Looking at the propertydamageexp variable, it has the values B for billions, M/m for millions, K for thousands, H/h for hundrads or null, we need to unity the unit to be able to do the summation. We choosed to use millions.
pd<- stormHarmData$propertydamage
pde <- stormHarmData$propertydamageexp
pd[pde %in% "B"] <- pd[pde %in% "B"] * 1000
pd[pde %in% c("M", "m")] <- pd[pde %in% c("M", "m")] * 1
pd[pde %in% c("K")] <- pd[pde %in% c("K")] * 0.001
pd[pde %in% c("H", "h")] <- pd[pde %in% c("H", "h")] * 1e-04
pd[!(pde %in% c("B", "M", "m", "K", "H", "h"))] <- pd[!(pde %in% c("B", "M",
"m", "K", "H", "h"))] * 1e-06
cd <- stormHarmData$cropdamage
cde <- stormHarmData$cropdamageexp
cd[cde %in% "B"] <- cd[cde %in% "B"] * 1000
cd[cde %in% c("M", "m")] <- cd[cde %in% c("M", "m")] * 1
cd[cde %in% c("K", "k")] <- cd[cde %in% c("K", "k")] * 0.001
cd[!(cde %in% c("B", "M", "m", "K", "k"))] <- cd[!(cde %in% c("B", "M", "m",
"K", "k"))] * 1e-06
economydamage <- cd + pd
edt <- aggregate(economydamage ~ stormHarmData$eventtype, FUN = sum)

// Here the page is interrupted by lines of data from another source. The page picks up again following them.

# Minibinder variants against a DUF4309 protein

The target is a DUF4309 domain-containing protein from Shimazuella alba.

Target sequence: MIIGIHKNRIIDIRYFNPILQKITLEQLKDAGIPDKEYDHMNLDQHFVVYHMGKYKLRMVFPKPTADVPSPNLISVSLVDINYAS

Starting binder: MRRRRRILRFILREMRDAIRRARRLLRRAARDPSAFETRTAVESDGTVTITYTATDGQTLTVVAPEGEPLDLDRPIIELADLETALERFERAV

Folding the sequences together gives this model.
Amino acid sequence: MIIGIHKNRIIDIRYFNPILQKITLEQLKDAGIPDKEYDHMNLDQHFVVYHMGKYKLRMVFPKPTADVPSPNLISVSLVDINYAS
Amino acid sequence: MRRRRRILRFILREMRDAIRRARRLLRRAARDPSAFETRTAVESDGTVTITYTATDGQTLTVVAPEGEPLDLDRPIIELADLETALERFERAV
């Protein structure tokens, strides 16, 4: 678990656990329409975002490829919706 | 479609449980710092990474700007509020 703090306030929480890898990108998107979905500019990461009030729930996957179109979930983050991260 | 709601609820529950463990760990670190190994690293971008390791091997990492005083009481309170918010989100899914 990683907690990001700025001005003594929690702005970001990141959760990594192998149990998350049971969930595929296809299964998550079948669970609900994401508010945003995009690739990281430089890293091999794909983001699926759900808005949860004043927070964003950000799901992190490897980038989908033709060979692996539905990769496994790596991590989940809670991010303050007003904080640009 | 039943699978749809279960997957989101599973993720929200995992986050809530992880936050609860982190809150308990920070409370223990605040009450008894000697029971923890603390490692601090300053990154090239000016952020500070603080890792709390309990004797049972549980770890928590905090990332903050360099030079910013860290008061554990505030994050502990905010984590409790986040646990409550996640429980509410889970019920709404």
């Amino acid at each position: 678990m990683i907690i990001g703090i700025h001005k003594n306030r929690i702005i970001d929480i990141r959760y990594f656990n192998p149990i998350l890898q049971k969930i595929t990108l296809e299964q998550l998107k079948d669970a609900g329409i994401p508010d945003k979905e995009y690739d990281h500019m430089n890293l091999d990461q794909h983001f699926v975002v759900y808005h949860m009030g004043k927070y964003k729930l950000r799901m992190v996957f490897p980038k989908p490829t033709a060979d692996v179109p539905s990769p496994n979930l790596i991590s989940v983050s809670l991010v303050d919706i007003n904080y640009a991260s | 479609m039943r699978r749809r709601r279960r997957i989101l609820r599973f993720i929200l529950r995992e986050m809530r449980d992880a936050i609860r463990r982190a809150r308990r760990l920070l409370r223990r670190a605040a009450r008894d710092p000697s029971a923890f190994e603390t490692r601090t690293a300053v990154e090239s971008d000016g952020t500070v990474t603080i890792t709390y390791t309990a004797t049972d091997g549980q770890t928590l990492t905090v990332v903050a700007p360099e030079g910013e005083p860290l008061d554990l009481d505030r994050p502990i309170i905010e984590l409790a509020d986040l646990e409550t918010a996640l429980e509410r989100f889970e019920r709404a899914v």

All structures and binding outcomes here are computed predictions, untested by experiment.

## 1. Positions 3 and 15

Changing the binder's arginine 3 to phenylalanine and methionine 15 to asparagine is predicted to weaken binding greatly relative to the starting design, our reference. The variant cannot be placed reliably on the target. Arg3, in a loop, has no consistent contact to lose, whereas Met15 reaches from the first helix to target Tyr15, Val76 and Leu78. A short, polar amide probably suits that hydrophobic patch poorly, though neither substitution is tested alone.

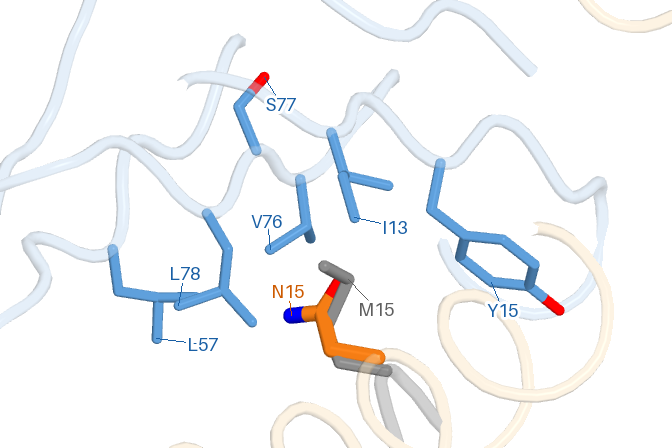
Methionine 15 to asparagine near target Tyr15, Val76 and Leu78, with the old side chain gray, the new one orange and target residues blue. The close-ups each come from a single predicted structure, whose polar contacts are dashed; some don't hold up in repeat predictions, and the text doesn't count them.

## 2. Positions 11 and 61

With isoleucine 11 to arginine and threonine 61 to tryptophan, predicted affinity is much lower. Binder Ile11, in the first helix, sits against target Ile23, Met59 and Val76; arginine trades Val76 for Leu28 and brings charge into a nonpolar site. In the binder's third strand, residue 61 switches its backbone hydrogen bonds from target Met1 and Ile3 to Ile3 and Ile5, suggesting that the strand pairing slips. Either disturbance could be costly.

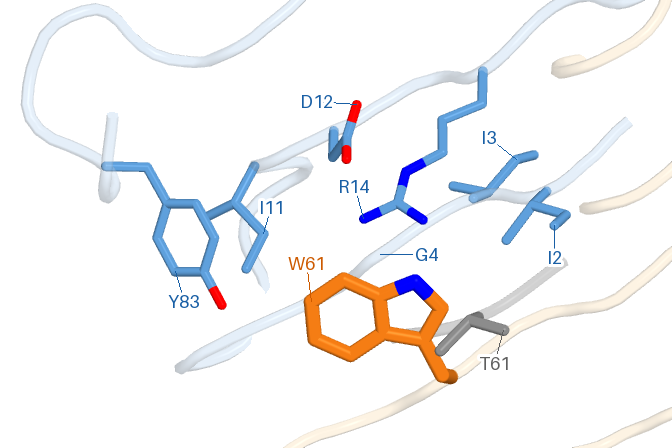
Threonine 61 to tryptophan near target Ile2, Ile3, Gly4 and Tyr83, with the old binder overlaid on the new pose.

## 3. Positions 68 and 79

oedt <- edt[order(edt$economydamage, decreasing = T), ]
names(oedt)[1] <- "evtype"
Plot the top 10 type of events that caused economy damage
g<-ggplot(oedt[1:10, ], aes(evtype, economydamage)) + geom_bar(stat = "identity") + ylab("Economic Damages (million dollars)") +
xlab("Event Type") + ggtitle("Top 10 Types of Events Causing Economic Damages Across USA")
print(g)
Looking at the plot, it we found
The most harmful event to fatalities is Tornado then Excessive Heat then Heat.
The most harmful event to Injuries is Tornado then TSTM Wind , Flood and Excessive heat The Flood is the most harmful event to the economy then Huricane then Tornado.